Provided data:
<<<<
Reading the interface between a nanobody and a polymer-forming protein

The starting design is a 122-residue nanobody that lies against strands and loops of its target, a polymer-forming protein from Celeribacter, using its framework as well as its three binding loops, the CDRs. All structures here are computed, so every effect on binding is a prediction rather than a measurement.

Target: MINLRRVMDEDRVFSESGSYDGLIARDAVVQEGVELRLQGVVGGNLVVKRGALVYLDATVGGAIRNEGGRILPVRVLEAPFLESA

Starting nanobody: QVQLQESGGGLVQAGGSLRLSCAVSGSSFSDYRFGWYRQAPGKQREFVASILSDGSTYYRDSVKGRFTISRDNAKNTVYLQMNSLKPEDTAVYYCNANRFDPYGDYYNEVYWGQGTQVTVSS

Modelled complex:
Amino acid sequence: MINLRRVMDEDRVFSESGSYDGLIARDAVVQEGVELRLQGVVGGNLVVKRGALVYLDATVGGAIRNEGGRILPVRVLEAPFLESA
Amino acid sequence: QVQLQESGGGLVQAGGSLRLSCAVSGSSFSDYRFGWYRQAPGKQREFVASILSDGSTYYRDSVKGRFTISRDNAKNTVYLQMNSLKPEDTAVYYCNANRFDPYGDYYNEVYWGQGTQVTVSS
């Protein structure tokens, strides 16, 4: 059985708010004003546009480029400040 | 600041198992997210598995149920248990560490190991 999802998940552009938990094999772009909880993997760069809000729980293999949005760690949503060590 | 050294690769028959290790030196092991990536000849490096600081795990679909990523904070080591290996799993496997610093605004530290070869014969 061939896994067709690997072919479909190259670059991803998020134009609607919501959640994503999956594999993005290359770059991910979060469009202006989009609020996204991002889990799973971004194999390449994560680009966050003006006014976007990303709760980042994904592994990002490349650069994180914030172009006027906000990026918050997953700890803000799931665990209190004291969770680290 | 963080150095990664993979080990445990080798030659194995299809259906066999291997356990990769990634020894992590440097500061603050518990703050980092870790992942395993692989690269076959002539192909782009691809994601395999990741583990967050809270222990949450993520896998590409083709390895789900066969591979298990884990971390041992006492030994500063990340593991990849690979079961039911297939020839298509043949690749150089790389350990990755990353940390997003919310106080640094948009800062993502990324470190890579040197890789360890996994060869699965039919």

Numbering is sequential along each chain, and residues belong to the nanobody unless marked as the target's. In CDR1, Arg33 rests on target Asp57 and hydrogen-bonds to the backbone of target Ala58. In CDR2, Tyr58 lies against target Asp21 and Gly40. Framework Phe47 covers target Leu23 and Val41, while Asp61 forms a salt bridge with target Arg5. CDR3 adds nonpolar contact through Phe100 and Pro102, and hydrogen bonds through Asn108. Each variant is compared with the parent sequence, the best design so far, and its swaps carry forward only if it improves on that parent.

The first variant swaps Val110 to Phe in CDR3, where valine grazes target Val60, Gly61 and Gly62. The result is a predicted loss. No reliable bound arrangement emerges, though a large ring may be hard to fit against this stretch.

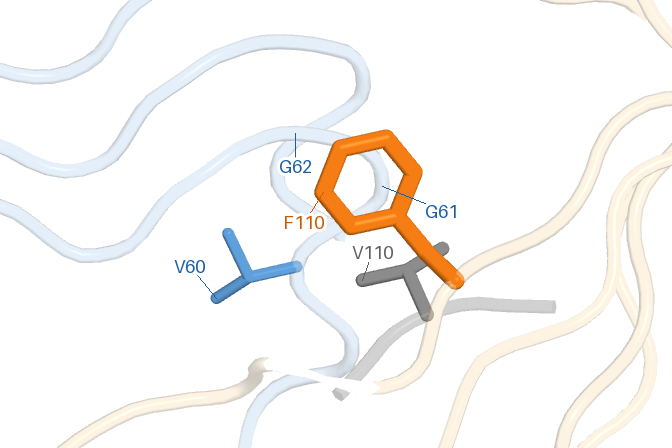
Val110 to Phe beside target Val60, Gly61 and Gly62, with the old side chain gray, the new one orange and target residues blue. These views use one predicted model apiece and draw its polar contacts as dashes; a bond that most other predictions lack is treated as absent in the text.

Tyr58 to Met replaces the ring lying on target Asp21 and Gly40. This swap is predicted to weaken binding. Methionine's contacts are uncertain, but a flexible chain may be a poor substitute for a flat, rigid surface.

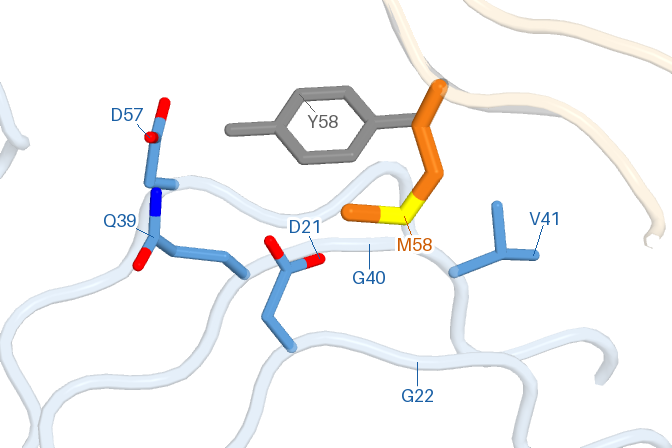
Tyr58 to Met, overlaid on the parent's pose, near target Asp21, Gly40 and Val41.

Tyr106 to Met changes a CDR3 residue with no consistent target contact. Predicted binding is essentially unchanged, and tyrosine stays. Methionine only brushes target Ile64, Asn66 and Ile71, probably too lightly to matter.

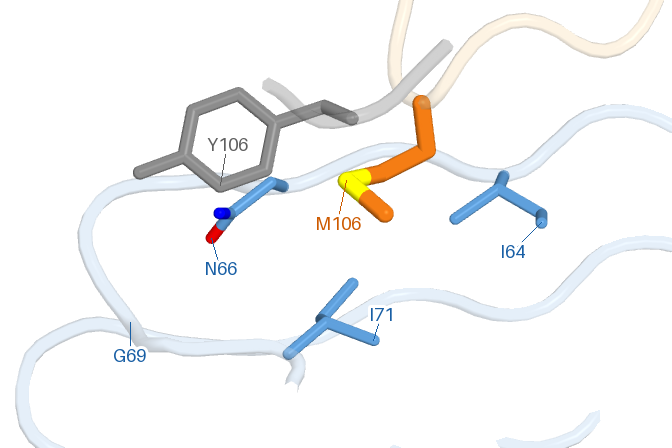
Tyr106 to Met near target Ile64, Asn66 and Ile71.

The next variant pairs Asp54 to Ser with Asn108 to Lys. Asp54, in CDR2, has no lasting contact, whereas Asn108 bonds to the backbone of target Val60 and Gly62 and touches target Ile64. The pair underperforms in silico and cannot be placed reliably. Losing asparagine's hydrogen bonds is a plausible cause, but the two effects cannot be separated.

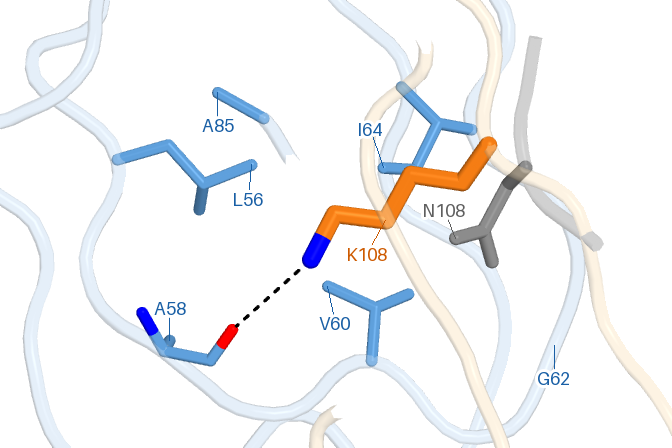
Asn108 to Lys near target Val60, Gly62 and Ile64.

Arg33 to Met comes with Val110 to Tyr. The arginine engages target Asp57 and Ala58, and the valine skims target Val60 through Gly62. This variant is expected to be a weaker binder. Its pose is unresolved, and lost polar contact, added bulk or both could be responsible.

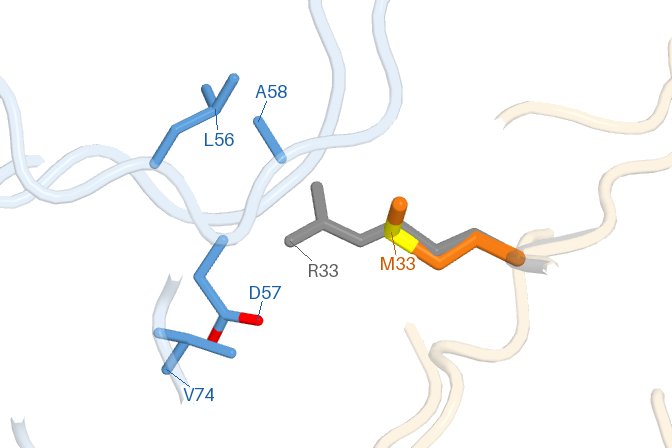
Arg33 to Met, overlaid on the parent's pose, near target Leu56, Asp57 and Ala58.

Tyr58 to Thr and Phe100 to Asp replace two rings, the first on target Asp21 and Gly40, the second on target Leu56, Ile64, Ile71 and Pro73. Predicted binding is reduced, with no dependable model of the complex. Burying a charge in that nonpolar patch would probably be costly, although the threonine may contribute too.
>>>>
To do: In the listing, find every line containing the word "overlaid" and list it.

Task output:
Tyr58 to Met, overlaid on the parent's pose, near target Asp21, Gly40 and Val41.
Arg33 to Met, overlaid on the parent's pose, near target Leu56, Asp57 and Ala58.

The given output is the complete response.